On ira d’Enya Baroux
Hélène Vincent a tenu il y a quelques années l’un de ses plus beaux rôles à l’écran dans Quelques heures de printemps (2012) de Stéphane Brizé. Elle y incarnait une femme atteinte d’un cancer incurable bien déterminée à mettre fin à sa vie au moment de son choix. Impossible de ne pas mettre ce rôle en parallèle avec celui qu’elle tient dans le premier long métrage d’Enya Baroux. L’argument est assez proche, mais le traitement est très différent. Incapable d’annoncer sa décision de mourir à son fils et à sa petite fille, elle leur demande de l’accompagner en Suisse sous prétexte d’y récupérer un héritage providentiel, et embarque dans cet étrange voyage un auxiliaire de vie qu’elle vient de rencontrer. Dès lors, c’est le casting qui fait toute la différence avec en son cœur Hélène Vincent dans une composition d’une grande subtilité pour laquelle elle a d’ailleurs partagé le Prix d’interprétation féminine du festival de l’Alpe d’Huez avec sa jeune partenaire Juliette Gasquet en adolescente ingrate confrontée à l’immaturité de ses aînés.

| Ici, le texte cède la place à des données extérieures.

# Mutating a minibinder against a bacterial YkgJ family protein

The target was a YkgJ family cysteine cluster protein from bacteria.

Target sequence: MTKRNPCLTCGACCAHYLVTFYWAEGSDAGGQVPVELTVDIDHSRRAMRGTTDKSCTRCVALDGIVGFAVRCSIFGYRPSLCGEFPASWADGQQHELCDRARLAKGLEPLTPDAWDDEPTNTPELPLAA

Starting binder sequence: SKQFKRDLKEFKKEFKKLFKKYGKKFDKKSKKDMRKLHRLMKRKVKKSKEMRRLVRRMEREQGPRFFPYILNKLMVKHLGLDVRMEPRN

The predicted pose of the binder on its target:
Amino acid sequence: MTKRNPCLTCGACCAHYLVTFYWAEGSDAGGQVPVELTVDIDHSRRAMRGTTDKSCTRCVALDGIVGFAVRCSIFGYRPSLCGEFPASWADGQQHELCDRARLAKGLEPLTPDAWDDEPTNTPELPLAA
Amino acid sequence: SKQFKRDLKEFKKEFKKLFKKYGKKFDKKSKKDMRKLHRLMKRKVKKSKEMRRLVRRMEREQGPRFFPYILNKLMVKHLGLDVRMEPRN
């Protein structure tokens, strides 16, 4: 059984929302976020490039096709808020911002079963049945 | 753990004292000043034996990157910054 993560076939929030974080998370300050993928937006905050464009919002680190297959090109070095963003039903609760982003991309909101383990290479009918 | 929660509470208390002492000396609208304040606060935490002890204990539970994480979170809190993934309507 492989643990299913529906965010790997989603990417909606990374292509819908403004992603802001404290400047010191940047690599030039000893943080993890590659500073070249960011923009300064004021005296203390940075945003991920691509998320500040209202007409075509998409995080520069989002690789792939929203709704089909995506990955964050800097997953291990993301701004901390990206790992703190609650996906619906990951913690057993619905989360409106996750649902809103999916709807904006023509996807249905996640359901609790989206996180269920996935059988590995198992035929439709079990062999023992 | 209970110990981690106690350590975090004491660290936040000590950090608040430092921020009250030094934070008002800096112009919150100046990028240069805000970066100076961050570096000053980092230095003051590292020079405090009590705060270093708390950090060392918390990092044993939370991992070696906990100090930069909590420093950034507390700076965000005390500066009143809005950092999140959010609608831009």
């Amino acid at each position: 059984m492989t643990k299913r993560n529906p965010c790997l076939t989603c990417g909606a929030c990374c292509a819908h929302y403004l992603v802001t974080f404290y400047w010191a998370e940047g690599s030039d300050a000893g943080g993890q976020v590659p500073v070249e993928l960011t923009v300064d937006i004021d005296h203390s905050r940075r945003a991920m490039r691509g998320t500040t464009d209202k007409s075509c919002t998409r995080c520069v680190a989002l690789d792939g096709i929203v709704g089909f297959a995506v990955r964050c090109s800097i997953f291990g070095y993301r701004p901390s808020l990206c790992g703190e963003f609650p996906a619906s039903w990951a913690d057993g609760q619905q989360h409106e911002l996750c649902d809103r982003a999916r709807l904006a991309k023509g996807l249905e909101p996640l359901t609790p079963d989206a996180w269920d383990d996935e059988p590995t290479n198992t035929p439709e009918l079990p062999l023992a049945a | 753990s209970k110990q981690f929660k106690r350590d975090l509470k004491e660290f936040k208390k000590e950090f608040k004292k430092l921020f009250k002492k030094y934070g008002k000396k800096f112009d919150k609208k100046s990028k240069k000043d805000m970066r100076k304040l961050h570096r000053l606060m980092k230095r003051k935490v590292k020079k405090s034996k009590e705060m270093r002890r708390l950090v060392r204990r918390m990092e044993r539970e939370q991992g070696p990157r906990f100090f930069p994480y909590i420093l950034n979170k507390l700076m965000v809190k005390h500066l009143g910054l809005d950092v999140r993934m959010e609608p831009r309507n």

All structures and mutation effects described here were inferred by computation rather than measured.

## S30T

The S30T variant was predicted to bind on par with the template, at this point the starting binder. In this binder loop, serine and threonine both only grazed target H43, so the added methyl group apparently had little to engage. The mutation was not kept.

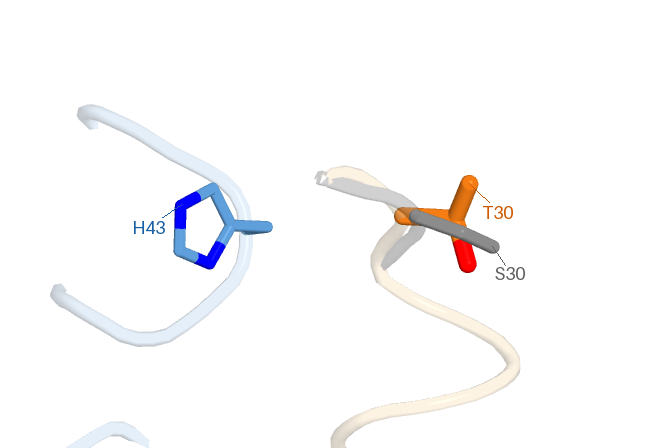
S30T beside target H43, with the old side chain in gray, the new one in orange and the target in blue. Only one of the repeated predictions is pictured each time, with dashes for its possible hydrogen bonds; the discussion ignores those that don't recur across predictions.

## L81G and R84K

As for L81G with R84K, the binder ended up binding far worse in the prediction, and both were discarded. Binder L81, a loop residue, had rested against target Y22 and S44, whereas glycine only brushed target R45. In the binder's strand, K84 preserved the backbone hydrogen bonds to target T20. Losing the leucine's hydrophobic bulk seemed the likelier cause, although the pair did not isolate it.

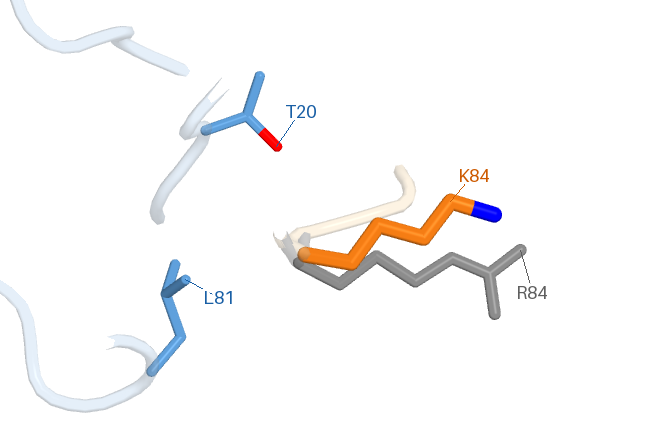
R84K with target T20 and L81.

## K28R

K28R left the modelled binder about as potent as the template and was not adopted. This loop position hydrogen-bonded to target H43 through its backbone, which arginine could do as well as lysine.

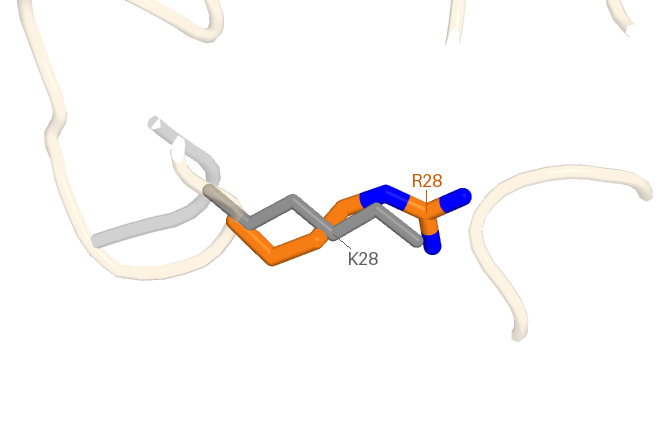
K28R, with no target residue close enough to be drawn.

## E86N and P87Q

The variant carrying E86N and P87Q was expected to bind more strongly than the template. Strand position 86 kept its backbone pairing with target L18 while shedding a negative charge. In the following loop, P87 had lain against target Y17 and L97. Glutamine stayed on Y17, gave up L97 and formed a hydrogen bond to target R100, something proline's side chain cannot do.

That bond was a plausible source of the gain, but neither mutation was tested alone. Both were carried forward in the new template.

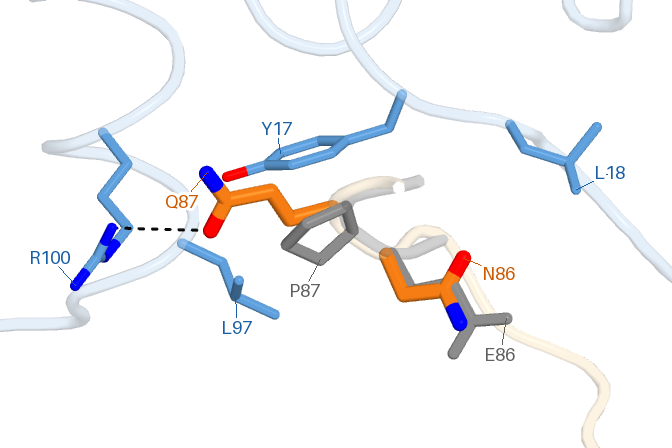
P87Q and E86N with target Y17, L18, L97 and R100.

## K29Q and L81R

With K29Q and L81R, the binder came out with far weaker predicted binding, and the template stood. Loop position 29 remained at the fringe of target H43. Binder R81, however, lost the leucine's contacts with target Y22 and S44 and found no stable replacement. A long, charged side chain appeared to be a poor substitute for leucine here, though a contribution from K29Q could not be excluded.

On ira est aussi l’occasion pour l’actrice de retrouver l’un de ses partenaires de Quand vient l’automne de François Ozon en la personne de Pierre Lottin qui déploie ici ses ailes dans un emploi de brave type chargé de recoller les morceaux d’une famille écrasée par les non-dits. Et puis, comment ne pas louer la composition de David Ayala, nommé récemment au César du meilleur acteur dans un second rôle pour Miséricorde d’Alain Guiraudie. Il campe cette fois un paumé magnifique aussi incapable d’assumer ses responsabilités en tant que fils qu’en tant que père. Par son habileté à pratiquer le mélange des genres en dédramatisant un sujet volontiers abordé sur un registre tragique, Enya Baroux trouve toujours le ton juste et réussit à se faire un prénom en beauté avec un film qui va droit au cœur.
Jean-Philippe Guerand
Film français d’Enya Baroux (2024), avec Hélène Vincent, Pierre Lottin, David Ayala, Juliette Gasquet 1h37.